The present invention provides a light conversion layer comprising a cured product of the ink composition described above.

The present invention provides a light-emitting device comprising the light conversion layer described above.

1 is a cross-sectional view showing an embodiment of luminescent fine particles contained in a luminescent nanocrystal-containing composition according to the present invention. FIG. FIG. 4 is a cross-sectional view showing another embodiment of luminescent fine particles contained in a luminescent nanocrystal-containing composition according to the present invention. 1 is a cross-sectional view showing an embodiment of a light emitting device according to the present invention; FIG. 1 is a schematic diagram showing the configuration of an active matrix circuit; FIG. 1 is a schematic diagram showing the configuration of an active matrix circuit; FIG.

Hereinafter, embodiments of the nanocrystal-containing composition, ink composition, light conversion layer and light-emitting device of the present invention and methods for producing them will be described in detail.

1. Nanocrystal-Containing Composition The nanocrystal-containing composition of the embodiment of the present invention comprises one or more photopolymerizable monomers and one or more coordination molecules on the surface of luminescent nanocrystals composed of metal halides. and luminescent particles with particles. A specific configuration of the light-emitting fine particles will be described later.

1-1. Conditions Concerning Steric Parameter The nanocrystal-containing composition of the present invention satisfies the following formula ( For all combinations of each of the photopolymerizable monomers and the ligands contained in the nanocrystal-containing composition, including at least one combination of the photopolymerizable monomers and the ligands that satisfies A) , the _weighted average value |ΔMR| (B) is satisfied.
|ΔMR|=|(monomer steric parameter MR)−(ligand steric parameter MR)|≧12 (A)
|ΔMR| _{weighted average} ≧12 (B)

The steric parameter MR of each photopolymerizable monomer or each ligand is represented by the following formula (C).
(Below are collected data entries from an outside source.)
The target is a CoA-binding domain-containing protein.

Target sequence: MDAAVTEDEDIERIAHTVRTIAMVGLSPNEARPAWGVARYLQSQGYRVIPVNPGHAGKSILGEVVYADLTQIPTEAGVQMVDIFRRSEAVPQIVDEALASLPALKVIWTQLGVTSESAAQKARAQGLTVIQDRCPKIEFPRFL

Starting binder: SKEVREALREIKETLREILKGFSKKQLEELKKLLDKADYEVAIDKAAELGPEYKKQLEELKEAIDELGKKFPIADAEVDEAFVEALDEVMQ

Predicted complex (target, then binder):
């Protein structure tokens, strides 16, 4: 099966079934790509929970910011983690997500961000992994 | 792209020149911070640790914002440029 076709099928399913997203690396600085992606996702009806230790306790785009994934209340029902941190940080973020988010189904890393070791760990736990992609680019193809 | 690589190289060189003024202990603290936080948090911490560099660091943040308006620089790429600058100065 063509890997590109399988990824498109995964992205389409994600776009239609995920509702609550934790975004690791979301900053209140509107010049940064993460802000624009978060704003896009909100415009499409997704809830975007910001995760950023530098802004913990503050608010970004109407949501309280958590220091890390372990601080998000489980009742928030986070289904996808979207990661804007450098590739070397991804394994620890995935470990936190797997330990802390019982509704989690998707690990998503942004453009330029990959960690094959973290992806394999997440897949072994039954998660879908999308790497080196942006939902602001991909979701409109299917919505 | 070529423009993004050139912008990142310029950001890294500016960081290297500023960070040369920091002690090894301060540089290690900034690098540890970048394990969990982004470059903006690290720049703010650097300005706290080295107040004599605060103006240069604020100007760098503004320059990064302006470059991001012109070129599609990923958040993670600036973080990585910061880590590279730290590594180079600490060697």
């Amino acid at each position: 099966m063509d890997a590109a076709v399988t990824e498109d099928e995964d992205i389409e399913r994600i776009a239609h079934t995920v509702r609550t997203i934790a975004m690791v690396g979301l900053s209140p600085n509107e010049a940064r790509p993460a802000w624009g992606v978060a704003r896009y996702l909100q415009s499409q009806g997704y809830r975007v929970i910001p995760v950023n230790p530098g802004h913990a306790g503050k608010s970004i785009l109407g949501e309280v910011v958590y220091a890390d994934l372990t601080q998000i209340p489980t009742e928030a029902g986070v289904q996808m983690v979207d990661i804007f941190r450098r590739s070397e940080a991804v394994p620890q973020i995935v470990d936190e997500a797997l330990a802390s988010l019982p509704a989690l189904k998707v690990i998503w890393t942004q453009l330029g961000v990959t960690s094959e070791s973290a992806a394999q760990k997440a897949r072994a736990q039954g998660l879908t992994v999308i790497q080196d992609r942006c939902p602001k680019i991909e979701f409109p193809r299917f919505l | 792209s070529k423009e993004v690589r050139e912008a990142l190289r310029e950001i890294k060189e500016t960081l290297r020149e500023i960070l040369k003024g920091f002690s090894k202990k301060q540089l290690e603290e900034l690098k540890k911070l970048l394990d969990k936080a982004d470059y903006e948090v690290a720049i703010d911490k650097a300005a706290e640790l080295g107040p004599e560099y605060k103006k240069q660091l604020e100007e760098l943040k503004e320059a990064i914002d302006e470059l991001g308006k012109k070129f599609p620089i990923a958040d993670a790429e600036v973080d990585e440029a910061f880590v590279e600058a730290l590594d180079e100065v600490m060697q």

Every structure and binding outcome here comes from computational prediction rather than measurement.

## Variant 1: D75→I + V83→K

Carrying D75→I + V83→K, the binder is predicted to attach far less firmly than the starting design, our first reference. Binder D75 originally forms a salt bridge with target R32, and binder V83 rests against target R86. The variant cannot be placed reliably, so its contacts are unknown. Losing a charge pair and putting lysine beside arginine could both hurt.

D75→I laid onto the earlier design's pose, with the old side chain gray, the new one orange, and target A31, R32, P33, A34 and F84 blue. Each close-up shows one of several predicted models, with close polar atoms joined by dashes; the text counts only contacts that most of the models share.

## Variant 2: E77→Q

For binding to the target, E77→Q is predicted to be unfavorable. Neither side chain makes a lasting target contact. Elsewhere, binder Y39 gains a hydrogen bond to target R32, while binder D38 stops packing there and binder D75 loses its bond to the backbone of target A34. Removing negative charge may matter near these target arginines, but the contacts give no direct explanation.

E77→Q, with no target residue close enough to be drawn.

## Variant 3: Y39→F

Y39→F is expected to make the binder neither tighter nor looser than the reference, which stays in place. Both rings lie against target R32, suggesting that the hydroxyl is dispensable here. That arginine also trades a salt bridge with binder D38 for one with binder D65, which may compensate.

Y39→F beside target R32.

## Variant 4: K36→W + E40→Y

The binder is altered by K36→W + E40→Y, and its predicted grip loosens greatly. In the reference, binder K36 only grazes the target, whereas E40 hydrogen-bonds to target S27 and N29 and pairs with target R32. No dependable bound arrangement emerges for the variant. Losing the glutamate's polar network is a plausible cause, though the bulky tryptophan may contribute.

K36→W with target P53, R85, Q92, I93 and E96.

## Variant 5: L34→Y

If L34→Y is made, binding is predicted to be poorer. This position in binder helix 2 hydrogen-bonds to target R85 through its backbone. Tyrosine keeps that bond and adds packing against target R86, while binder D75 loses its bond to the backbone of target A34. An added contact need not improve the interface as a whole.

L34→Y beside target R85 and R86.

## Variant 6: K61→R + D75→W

In formula (C), n represents refractive index, M represents molecular weight, and d represents density.

The steric parameter MR is an index representing the three-dimensional size of the entire compound, which is used, for example, to investigate the correlation between molecular structure and pharmacological activity. -401, July issue, 1982” and “Journal of the Pesticide Science Society of Japan Experimental Technique Course Vol.38, No. 2, 195-203 (2013)”. Since the steric parameter MR is an index representing the overall size of a molecule, it is considered suitable as an index representing differences in the steric structures of compounds.
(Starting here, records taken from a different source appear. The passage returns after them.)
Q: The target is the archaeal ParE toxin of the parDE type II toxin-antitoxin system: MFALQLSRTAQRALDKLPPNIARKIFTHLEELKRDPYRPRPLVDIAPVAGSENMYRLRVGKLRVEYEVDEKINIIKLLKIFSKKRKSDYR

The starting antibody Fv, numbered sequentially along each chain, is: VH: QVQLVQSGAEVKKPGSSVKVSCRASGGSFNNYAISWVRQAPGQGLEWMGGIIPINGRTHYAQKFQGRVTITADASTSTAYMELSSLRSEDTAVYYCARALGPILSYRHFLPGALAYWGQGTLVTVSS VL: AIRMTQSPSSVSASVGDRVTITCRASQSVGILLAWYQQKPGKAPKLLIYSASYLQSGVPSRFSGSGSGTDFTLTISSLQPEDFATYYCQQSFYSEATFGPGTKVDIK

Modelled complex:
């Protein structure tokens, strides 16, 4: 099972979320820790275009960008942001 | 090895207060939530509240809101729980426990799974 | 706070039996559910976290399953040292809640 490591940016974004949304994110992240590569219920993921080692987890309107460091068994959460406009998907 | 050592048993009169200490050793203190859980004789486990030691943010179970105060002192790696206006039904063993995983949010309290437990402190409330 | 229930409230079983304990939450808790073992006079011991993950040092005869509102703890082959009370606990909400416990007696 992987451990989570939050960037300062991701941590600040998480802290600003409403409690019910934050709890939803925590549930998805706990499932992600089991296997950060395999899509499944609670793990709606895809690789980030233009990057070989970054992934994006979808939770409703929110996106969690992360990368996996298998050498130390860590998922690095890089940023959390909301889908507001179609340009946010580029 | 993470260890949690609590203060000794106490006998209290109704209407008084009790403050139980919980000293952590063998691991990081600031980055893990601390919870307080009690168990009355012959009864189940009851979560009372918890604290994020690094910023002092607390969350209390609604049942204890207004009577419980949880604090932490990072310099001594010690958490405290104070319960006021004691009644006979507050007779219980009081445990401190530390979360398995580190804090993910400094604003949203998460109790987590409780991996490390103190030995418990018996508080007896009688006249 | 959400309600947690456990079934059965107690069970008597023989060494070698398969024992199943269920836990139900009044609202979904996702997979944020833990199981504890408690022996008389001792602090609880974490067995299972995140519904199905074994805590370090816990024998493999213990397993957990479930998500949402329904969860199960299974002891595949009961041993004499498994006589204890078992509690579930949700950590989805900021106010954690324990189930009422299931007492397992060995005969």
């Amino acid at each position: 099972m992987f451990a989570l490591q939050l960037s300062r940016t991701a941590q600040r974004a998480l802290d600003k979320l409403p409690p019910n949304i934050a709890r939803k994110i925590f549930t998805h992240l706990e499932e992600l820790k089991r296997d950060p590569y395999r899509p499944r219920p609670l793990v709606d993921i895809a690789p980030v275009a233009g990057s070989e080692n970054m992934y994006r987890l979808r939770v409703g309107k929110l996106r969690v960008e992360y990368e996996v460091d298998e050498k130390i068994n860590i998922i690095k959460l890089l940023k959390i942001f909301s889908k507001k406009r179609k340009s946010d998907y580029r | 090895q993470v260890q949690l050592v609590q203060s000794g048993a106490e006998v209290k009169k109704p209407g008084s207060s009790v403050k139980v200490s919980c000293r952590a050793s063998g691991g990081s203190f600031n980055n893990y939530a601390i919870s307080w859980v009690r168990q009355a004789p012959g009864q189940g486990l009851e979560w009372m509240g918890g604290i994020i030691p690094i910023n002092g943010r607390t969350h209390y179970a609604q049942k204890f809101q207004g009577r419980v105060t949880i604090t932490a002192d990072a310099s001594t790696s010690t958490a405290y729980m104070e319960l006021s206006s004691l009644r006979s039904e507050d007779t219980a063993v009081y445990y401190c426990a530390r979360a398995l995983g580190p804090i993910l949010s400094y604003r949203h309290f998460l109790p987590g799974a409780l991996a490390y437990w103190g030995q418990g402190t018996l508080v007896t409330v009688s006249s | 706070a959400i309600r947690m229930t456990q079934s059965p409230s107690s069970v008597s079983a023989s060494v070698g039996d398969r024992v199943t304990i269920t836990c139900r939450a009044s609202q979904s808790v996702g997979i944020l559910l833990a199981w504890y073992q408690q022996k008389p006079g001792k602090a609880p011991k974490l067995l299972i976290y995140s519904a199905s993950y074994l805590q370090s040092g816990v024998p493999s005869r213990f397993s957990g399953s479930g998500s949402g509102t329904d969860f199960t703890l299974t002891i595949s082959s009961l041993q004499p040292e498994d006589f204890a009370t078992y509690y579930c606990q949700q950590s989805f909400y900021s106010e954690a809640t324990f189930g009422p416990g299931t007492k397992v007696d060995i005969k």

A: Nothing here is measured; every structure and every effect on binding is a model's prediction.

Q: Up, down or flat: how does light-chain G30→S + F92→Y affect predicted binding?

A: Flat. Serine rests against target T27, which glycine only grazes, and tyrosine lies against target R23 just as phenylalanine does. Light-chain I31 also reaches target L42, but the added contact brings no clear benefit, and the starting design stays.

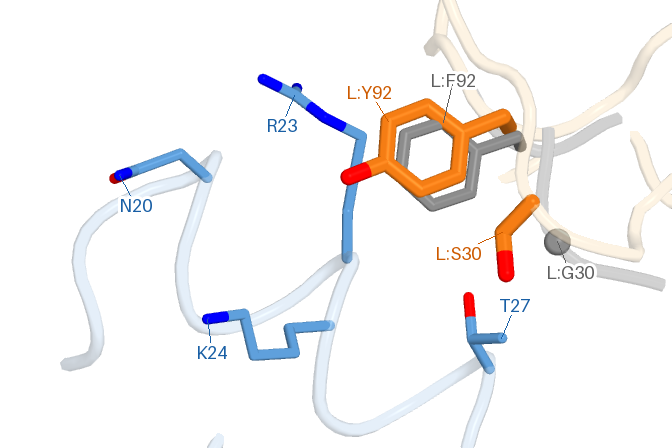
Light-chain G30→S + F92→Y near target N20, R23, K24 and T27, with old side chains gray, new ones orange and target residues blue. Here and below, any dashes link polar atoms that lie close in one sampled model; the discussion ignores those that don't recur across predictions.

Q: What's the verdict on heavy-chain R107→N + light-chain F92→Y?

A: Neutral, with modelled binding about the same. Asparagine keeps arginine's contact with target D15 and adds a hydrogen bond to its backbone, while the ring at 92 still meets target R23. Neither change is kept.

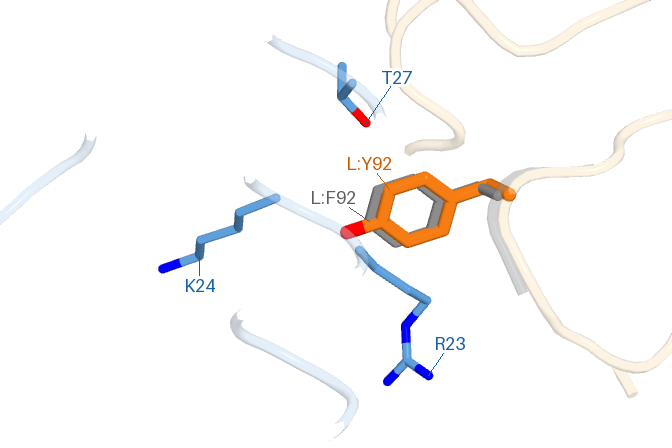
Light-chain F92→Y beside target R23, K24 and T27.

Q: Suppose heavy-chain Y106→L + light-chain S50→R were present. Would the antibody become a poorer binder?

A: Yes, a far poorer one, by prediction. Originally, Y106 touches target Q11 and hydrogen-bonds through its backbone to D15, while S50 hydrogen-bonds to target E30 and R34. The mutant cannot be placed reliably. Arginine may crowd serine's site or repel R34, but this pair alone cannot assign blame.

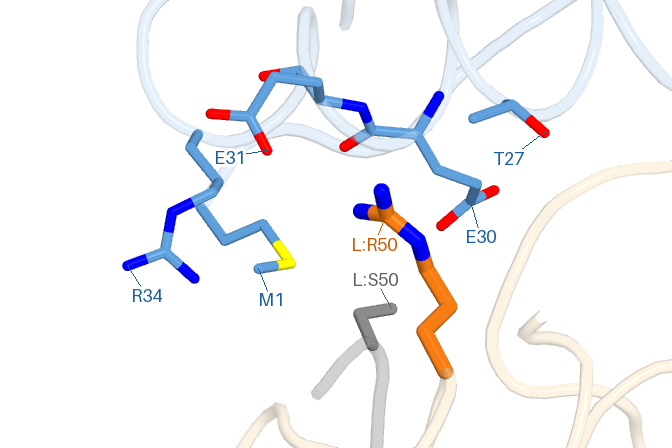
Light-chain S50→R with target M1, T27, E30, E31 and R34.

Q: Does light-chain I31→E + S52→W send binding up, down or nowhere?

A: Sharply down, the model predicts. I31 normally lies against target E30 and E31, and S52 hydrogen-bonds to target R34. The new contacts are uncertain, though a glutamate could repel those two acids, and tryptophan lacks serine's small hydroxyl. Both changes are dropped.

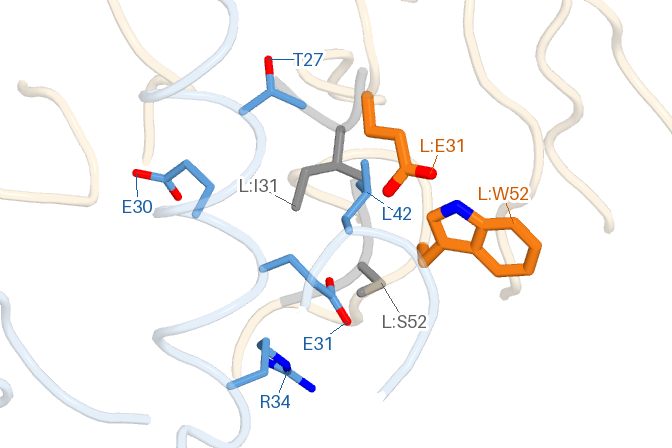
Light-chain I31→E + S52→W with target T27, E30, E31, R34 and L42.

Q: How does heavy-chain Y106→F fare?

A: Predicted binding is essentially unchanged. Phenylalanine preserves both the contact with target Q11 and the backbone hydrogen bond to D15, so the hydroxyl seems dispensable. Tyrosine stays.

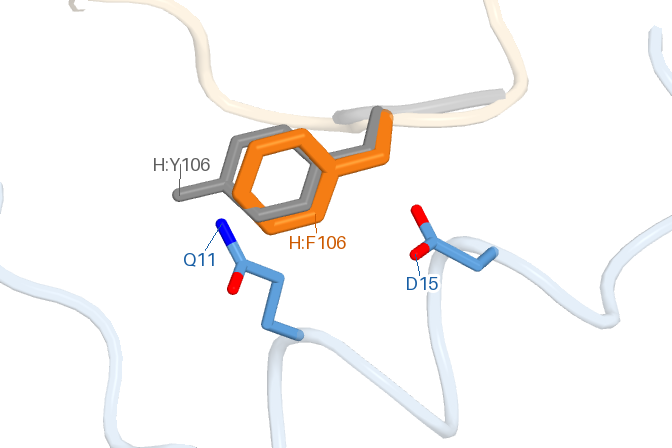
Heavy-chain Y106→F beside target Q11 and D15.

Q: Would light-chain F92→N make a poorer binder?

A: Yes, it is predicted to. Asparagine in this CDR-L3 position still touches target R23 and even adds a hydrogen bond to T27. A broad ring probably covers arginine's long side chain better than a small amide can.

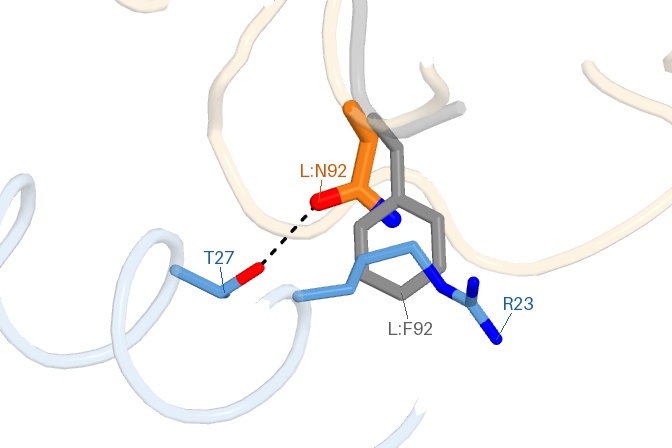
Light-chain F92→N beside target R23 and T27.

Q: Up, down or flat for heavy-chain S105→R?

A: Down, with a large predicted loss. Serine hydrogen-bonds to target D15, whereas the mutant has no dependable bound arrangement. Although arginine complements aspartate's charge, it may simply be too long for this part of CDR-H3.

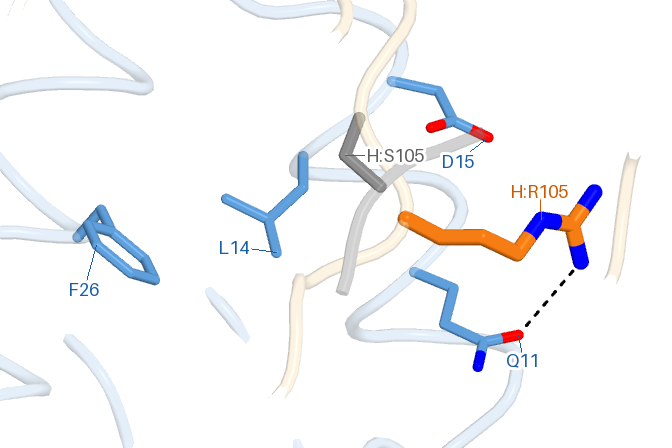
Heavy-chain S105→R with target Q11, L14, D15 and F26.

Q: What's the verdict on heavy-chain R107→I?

In the present invention, this steric parameter MR is applied as an index representing the difference in the steric structure of the compound that constitutes the photopolymerizable monomer or ligand. When the compound constituting the photopolymerizable monomer and the compound constituting the ligand contained in the nanocrystal-containing composition have structures similar to each other, |ΔMR| is a small value (for example, 10 or less). Become. In that case, in the nanocrystal-containing composition, the compound that constitutes the photopolymerizable monomer and the compound that constitutes the ligand have structures similar to each other, so that the ligand coordinated to the luminescent nanocrystal can emit light. As a result of being easily exchangeable with the polymerizable monomer, the energy level of the nanocrystals held by the ligands changes, resulting in changes in the luminescence properties and also in the dispersion stability, resulting in excellent luminescence properties. becomes difficult to maintain.
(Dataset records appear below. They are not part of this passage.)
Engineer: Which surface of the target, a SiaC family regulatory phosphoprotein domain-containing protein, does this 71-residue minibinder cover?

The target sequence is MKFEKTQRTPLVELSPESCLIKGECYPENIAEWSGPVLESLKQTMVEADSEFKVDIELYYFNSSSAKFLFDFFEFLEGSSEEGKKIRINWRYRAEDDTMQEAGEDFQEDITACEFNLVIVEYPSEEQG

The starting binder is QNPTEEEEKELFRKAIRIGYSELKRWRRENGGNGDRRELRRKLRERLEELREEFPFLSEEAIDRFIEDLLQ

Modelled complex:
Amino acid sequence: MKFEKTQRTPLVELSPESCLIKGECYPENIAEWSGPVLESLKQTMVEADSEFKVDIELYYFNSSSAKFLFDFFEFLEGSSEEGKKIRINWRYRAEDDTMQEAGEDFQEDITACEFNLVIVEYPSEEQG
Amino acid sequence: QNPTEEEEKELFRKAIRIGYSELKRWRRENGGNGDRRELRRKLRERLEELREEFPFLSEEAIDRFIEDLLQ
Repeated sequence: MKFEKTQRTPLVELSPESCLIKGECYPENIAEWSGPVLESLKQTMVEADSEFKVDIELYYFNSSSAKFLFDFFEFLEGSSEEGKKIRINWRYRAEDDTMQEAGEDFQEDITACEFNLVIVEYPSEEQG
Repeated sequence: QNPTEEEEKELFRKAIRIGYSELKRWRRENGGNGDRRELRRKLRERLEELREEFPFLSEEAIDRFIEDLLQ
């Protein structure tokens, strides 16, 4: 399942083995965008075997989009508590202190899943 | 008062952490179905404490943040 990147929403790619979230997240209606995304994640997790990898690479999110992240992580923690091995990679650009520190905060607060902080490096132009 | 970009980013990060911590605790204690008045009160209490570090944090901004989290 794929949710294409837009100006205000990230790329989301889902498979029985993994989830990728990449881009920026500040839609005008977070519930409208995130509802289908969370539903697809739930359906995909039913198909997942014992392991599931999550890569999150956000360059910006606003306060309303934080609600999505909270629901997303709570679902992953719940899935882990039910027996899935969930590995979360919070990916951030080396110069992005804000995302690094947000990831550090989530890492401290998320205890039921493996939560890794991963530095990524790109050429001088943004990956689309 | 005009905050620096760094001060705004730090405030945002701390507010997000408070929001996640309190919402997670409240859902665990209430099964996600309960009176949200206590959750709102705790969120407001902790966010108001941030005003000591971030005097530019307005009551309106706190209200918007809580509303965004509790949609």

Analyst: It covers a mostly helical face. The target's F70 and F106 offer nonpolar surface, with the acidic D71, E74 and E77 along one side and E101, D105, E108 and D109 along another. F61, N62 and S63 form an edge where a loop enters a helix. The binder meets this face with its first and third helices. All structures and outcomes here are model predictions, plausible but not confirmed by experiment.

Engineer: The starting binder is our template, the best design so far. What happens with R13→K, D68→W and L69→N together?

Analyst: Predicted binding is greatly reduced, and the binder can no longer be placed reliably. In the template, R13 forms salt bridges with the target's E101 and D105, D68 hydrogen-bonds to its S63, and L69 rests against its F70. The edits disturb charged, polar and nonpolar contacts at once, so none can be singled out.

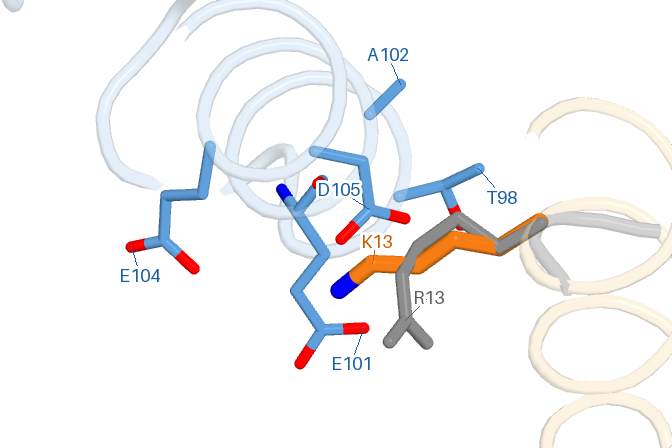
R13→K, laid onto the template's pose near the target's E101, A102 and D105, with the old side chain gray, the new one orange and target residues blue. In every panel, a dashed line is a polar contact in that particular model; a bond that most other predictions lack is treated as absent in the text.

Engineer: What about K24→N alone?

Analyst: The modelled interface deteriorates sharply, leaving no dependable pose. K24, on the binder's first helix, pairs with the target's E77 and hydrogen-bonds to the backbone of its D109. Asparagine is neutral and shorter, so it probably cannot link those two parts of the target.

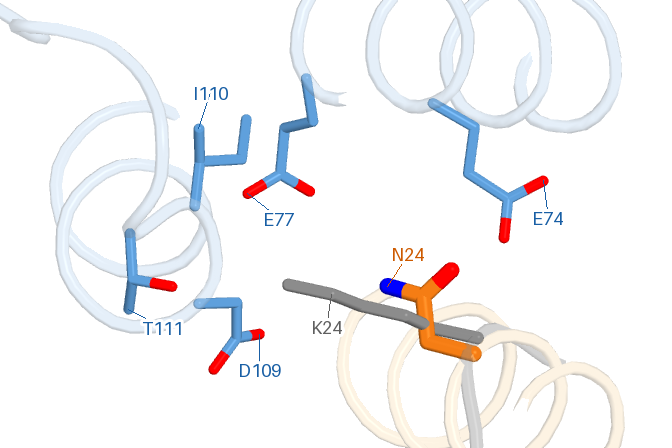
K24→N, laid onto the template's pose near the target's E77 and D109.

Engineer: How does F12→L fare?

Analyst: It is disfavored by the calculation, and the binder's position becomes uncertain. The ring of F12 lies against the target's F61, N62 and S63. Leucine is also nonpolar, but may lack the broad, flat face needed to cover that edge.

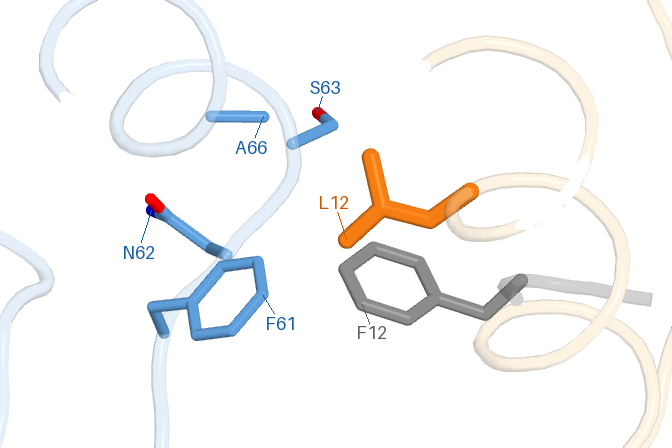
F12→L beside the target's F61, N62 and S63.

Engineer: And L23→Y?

On the other hand, when |ΔMR| satisfies the formula (A), it means that the compound constituting the photopolymerizable monomer and the compound constituting the ligand have structures that are significantly different from each other. In that case, in the nanocrystal-containing composition, it is possible to suppress the exchange between the ligands that coordinate to the luminescent nanocrystals and the photopolymerizable monomer.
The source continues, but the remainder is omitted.